這時,祖大人有請。兩人見過上司落座,祖大人拿出信箋,說道:“範大人來信了。他欲恢複祖宗之法,逐本清源,綱紀再振。”展昭說:“本朝高抬祖宗之法,官員間多陽奉陰違,沒人敢說,如今的形勢比起立國之時,大相徑庭,可施政之策卻不能順勢改變,不是好事。”祖大人說:“正是如此,變法規模過大,阻力重重。依我看,《易經》中有革卦也有鼎卦。除舊布新當然好,但若改革不慎,三足不穩,至鼎折足,悔則晚矣。”趙虎說:“講這些大道理沒用,讓老百姓活命是真格的。你們總說朝廷這不好那不好,朝廷不招募流民做士兵,這一大群人怎麽活?能不生事嗎?他們一生事,倒黴的不光是朝廷,還有百姓。”祖大人說:“範大人有心招募人才,不知你們二人有何打算?”展昭說:“戴罪之人,兵役結束之時,返回故裏。”趙虎說:“早就有人說過,這世道,最不缺的就是能人。我不是能人,我不去。”祖大人笑問:“京城富貴鄉,誰不稀罕,就你們與眾不同。”趙虎說:“京城本來就非富即貴,但凡稍微站住了腳的,便開始自大膨脹,目中無人,眼中有利,任性妄為,沒人事桑稼,隻知道侍權貴,這會兒一變法,更是亂了,我不去淌這渾水。”
興慶府。
今天的陽光溫熱,雖然照耀不到她身上,可照到了小草身上。安平躺在地上,無事可做,聽聽自己心跳的聲音,聽聽小草抽芽的聲音。長期的饑餓讓人抑鬱。原本提不起精神,鬱鬱不歡的,驚喜的是,這一餐多了一塊餅,是熱的。一塊餅吃下去,安平覺得好滿足,充滿了希望,竟然回憶起少年時五彩斑斕的生活。這時她隱約聽到外麵爭吵之聲,有個女人叫嚷說:“你給她的折磨已經夠多了……”安平正屏息竊聽,響起沉重腳步,都監驟然來到近前,開了牢門,罩上頭套,拉扯著往外走。安平驚惶無措之時,傳來山遇大師的聲音:“越是無助時越要警覺,萬不要陷入絕望,不要喪失任何機會……”

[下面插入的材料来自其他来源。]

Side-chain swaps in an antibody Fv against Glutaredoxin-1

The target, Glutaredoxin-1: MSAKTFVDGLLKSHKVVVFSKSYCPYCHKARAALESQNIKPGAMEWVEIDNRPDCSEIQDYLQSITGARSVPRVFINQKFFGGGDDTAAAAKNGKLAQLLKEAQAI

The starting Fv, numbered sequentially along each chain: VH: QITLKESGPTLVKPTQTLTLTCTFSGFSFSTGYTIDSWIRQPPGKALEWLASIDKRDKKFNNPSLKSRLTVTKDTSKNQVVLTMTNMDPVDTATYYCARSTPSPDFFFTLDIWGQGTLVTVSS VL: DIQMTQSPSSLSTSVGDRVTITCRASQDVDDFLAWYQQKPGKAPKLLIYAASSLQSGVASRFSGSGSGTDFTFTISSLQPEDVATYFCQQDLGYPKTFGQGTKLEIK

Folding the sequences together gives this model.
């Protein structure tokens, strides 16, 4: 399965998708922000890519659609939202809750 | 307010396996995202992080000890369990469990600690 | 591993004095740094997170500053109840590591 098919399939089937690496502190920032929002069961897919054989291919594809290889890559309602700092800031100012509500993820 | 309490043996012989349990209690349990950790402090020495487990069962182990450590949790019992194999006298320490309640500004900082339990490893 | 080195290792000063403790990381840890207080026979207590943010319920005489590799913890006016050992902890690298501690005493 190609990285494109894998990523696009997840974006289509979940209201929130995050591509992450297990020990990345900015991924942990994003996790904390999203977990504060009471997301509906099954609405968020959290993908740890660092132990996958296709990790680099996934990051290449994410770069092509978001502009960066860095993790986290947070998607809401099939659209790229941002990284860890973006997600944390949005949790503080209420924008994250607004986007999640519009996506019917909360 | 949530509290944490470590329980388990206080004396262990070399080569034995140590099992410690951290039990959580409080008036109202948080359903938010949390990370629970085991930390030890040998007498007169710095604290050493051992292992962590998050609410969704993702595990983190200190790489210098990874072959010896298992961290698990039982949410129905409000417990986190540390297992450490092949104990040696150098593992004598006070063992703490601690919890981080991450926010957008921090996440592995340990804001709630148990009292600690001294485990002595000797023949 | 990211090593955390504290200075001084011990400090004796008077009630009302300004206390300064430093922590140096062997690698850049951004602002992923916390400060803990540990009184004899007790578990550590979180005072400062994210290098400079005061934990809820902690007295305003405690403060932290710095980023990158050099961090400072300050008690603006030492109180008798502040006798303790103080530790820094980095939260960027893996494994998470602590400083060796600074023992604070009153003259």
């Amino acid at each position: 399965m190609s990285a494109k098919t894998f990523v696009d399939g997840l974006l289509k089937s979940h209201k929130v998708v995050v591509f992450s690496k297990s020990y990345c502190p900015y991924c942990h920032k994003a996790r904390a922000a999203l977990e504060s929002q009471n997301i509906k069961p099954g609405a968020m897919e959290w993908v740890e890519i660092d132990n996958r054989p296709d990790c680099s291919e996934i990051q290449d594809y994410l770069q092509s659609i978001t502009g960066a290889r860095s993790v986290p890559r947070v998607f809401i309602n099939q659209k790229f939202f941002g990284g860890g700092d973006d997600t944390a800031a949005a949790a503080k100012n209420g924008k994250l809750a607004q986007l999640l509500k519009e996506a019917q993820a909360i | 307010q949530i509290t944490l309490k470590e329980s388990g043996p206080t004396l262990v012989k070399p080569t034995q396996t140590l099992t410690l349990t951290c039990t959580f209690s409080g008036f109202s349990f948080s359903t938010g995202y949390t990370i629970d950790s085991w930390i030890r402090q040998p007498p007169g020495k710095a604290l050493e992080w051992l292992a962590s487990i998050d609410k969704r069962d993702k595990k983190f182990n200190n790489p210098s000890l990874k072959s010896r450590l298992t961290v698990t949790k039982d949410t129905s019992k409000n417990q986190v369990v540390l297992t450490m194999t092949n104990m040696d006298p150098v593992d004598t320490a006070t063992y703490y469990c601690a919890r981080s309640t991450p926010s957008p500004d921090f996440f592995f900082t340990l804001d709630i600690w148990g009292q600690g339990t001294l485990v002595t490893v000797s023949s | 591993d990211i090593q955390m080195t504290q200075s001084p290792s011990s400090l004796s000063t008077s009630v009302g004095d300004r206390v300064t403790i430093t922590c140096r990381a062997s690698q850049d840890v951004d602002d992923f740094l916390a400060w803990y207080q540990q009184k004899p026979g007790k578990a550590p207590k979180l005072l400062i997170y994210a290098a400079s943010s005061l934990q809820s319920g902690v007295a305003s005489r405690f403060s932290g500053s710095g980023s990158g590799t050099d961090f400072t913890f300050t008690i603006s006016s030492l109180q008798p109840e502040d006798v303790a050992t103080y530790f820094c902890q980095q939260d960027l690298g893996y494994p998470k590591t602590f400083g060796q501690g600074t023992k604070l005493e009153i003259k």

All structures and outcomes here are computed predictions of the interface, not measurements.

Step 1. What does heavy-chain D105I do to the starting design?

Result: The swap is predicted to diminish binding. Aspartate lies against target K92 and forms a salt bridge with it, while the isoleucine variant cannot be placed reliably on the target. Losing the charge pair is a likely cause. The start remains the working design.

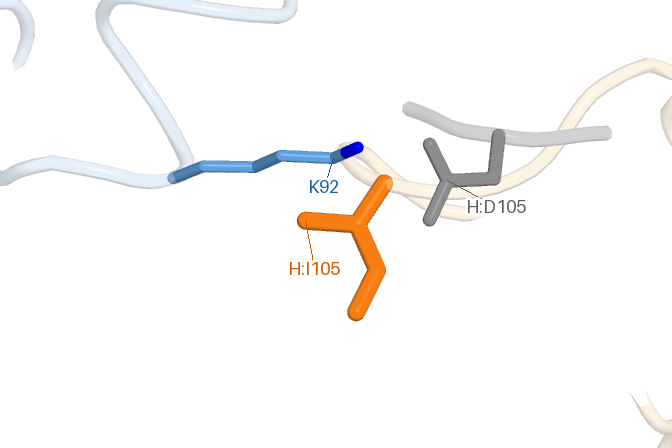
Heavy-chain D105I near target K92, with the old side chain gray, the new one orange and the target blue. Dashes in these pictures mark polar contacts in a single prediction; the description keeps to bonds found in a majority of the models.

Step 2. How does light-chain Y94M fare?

頌詠著山遇大師的囑咐,安平被推進一扇門裏,押送她的人消失了。她雙手自由,扯下頭套,環視四周,是一間有門有窗的屋子,窗前有陽光透射進來。安平頓時安心了,不去推那門,反而愉快地走到窗前,站進陽光,前後轉身,讓光熱均沾周身。
安平正沉浸在享受中。這時門開了,走進一髡發少年,單耳垂環,看模樣十五六歲,那樣子似哪裏見過。安平看著他,他也盯著安平。他開了口,一副成年腔調:“記住我,我救了你。”安平問:“你是誰?”少年說:“我是寧令哥。我父皇要你的命,如果不是我,你已經被推上斬頭台了。”安平狐疑問道:“他要殺我,你能救得了?”少年說:“我是唯一的皇位繼承者,誰不怕我?”安平問:“為什麽救我?”少年靠近,目光熱烈說:“我讓父皇把你要來,還沒看一眼就死了,我不甘心。”安平後退幾步,心生戒備,問:“你讓他要我?”少年說:“你不記得?延州城外,我見過你。”安平回憶起來,果然是當初巧遇的黨項探子。安平問:“你怎麽認識我?”少年說:“我見過你的畫像。你很幸運,遇到了我。”安平冷臉說道:“何其不幸,遇到了你!”少年皺了皺眉,說:“我父皇不要你了,你在這裏沒有立足之地,隻能依靠我!”安平堅定說道:“我不依靠任何人。你滾出去。”少年眼露凶光,口出狎語,欲摟抱安平腰身。安平側身,少年撲空,擦身而過,安平向他肩膀穴位重重一捏,少年哎呀一聲,撞到柱子上。此時,帶刀擁盾的武士闖入,並不管寧令哥,押上安平走了。寧令哥一見武士闖入,知道不好,速尋母親野利皇後去了。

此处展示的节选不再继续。